As some in the Twitter thread pointed out, assuming there is a women’s toilet (and assuming that overall in the building there are at least as many women’s toilets as men’s), this is more of an insult to disabled people, who now have to share their toilet with people too special to bow to the binary.
Nullius, I don’t think that’s the main reason why they always change the toilets to Men and Everybody rather than Everybody and Everybody. The main reason is that the men’s toilets have urinals. Women don’t want to see men urinate, and men don’t want that either. Therefore the building management figures that the best way to mollify the Special Pronoun People without making expensive structural changes or causing women to see urinating men is to change the sign on the women’s only.
Piglet, sorry, I think you’re being too kind. ;-)
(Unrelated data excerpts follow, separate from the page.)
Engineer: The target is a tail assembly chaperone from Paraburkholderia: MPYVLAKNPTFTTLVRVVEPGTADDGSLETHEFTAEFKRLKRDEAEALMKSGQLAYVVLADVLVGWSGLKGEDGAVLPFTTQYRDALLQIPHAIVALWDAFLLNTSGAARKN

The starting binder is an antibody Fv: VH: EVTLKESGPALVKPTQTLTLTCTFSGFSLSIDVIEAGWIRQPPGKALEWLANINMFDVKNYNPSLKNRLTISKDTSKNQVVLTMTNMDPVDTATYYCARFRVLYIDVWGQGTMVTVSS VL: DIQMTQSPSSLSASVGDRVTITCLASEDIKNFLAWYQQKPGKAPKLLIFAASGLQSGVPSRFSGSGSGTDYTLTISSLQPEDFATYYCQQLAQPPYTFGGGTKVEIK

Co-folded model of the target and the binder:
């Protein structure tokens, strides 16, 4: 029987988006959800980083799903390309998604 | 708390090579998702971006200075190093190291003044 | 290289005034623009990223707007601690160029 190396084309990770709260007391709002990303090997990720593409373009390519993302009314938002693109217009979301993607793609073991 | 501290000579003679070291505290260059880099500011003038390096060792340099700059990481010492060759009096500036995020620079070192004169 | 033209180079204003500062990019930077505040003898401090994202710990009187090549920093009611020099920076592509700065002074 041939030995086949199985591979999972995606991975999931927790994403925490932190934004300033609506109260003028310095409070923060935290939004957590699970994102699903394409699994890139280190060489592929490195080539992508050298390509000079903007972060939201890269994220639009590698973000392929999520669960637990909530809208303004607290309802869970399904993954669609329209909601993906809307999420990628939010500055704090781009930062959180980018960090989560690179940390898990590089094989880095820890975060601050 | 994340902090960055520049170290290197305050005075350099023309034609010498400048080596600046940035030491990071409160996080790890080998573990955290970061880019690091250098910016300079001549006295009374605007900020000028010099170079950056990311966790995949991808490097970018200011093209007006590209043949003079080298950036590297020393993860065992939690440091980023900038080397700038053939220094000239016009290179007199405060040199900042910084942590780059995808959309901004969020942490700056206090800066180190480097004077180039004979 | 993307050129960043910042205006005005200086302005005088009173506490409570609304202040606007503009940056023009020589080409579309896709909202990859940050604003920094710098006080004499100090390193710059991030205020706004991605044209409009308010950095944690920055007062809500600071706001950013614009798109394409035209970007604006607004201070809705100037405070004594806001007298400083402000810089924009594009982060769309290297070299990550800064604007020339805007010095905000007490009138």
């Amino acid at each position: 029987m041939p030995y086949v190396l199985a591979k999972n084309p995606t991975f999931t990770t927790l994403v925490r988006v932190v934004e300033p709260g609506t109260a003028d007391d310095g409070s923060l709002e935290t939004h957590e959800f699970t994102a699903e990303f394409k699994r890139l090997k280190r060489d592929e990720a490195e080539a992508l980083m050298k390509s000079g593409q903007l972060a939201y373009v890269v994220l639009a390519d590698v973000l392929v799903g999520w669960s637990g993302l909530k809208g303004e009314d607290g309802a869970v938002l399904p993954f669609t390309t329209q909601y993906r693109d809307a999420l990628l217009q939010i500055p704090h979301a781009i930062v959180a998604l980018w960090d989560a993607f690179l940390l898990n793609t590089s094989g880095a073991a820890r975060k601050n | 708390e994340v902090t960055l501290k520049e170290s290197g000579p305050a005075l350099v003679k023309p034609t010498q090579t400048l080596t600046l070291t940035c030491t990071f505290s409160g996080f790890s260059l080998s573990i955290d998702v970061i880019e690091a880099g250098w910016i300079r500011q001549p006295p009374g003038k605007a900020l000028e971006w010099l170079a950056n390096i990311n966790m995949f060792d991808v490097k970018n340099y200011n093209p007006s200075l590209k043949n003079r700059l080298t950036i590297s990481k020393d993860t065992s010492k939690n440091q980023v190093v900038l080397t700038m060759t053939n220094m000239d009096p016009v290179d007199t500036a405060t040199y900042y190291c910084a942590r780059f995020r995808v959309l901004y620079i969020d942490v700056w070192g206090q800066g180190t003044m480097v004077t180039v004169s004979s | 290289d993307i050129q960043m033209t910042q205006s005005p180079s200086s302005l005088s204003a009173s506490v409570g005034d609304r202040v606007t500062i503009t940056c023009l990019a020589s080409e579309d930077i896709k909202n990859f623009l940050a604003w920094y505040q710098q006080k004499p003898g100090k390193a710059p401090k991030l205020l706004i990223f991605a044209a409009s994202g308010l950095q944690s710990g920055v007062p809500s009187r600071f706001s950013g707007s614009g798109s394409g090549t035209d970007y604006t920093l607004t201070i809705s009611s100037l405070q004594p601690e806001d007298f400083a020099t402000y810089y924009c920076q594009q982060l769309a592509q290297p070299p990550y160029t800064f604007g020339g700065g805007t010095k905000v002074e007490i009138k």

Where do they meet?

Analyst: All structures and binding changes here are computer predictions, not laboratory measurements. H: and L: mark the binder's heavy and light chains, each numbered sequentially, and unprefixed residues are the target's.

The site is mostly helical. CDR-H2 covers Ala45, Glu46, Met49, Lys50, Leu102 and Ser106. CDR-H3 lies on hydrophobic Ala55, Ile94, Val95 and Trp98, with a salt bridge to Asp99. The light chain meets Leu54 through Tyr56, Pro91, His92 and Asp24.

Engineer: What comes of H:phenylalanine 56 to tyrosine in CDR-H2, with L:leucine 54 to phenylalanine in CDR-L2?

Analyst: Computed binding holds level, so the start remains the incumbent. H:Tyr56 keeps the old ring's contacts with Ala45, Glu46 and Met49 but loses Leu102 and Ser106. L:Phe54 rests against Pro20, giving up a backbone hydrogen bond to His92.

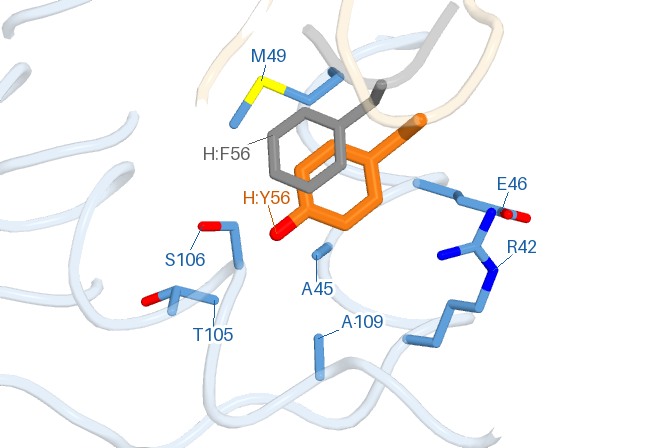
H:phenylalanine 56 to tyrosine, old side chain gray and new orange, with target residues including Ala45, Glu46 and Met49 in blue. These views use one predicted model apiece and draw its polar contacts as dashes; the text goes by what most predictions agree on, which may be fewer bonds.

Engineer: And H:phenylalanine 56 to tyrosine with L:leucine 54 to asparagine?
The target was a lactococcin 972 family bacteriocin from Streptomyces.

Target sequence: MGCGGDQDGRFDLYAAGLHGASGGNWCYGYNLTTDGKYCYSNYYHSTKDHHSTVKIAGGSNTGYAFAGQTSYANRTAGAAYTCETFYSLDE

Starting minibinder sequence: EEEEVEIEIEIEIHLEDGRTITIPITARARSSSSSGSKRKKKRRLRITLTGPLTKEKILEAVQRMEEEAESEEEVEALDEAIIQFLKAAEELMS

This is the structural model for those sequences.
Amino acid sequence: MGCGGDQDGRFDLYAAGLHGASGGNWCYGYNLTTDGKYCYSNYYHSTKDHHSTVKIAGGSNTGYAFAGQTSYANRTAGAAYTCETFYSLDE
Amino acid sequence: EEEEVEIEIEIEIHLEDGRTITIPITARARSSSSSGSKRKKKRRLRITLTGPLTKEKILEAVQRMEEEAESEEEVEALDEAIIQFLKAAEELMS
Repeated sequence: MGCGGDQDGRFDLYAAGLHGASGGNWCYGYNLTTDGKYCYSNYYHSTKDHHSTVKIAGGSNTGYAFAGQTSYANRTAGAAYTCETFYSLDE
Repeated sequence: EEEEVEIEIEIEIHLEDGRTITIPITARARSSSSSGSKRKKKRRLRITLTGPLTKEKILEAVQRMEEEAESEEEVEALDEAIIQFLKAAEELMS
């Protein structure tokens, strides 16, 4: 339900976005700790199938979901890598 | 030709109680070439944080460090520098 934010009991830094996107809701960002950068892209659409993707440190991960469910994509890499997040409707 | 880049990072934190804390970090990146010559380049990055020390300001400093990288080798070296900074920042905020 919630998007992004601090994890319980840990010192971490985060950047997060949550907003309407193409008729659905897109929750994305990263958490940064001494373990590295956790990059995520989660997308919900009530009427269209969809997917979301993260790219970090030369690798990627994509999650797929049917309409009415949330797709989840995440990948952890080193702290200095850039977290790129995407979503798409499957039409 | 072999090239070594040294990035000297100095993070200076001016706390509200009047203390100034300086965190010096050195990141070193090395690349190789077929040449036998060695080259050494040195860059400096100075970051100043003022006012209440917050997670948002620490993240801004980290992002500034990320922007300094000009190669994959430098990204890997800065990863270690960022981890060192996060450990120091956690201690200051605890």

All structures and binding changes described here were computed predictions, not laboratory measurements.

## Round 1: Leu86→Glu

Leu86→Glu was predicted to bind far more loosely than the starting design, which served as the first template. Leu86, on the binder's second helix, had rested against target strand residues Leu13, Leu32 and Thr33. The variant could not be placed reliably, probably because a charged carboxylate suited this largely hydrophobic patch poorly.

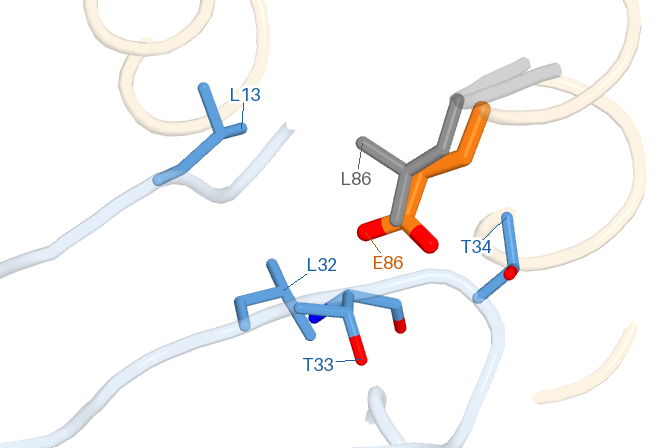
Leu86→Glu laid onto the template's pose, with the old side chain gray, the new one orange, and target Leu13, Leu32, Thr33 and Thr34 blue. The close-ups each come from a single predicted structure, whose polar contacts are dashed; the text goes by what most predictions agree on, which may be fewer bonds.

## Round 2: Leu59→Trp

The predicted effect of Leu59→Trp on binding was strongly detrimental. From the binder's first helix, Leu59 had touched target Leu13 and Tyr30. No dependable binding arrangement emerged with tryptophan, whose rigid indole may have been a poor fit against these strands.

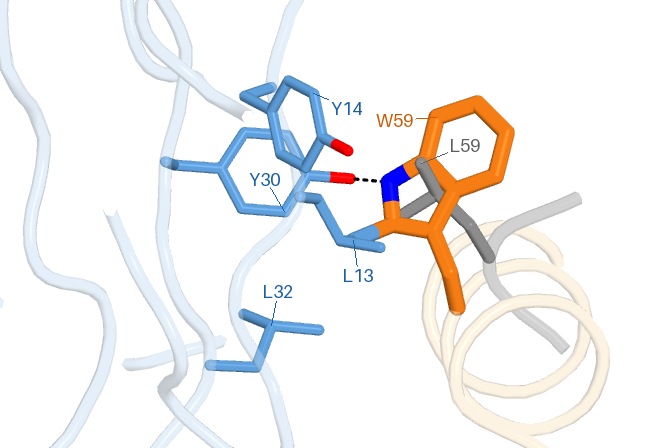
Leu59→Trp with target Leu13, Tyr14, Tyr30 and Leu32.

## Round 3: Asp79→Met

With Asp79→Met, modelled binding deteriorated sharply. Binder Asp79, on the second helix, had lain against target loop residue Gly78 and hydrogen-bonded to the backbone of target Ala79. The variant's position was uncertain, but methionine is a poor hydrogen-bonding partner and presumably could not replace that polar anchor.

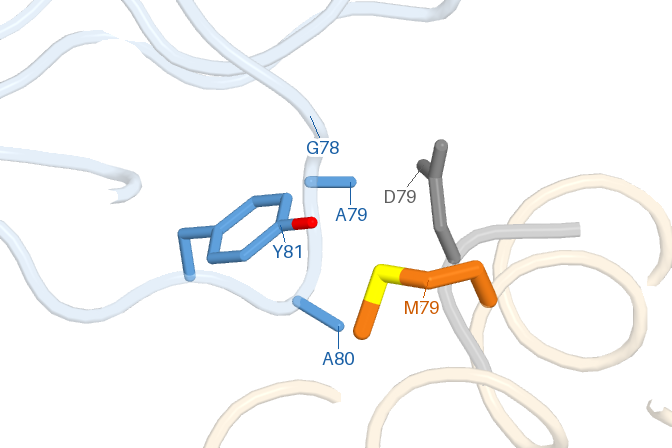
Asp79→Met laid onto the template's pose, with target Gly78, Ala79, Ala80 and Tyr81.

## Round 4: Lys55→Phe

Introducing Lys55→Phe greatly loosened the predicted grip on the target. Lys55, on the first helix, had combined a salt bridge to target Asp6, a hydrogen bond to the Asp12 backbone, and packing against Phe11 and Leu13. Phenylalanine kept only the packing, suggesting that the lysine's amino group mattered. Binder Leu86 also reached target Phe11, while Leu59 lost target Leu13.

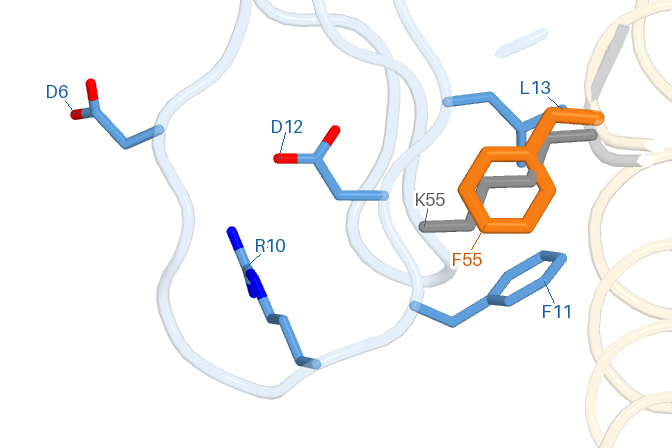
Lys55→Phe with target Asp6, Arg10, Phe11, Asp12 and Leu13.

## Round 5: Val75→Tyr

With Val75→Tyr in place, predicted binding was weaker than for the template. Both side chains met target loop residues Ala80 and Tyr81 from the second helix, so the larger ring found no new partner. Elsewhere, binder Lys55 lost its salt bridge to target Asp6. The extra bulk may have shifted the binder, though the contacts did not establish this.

And so what? Women don’t want to see men in the bathroom with them, and that doesn’t seem to make a difference to any of them. Why aren’t men exclusive when they don’t want women seeing them urinate, but women are exclusive for not wanting the more dangerous sex in the bathroom with them, the more vulnerable sex? (I suppose some would say stalls…but anyone who has been in a bathroom stall knows they are no protection.)
This seems like one where the offense may be unwarranted. My usual assumption when I see weird setups like this is that once upon a time they had two bathrooms, men’s and women’s, with no wheelchair accessibility. Then they had to add accessibility, so they remodeled the one without urinals and called it gender neutral. Least amount of money for minimum compliance. I bet something like this happened, then later they just slapped on the extra stickers because that was the zeitgeist.
Remodeling the one with urinals is kind of a pain because the urinals usually constrain the space, and taking them out and reworking the plumbing is annoying.
The worst I’ve ever seen was an old building with one bathroom per floor that was remodeled first for men’s and women’s separate bathrooms, then again for wheelchair access. They had to post signs telling you what floor to use.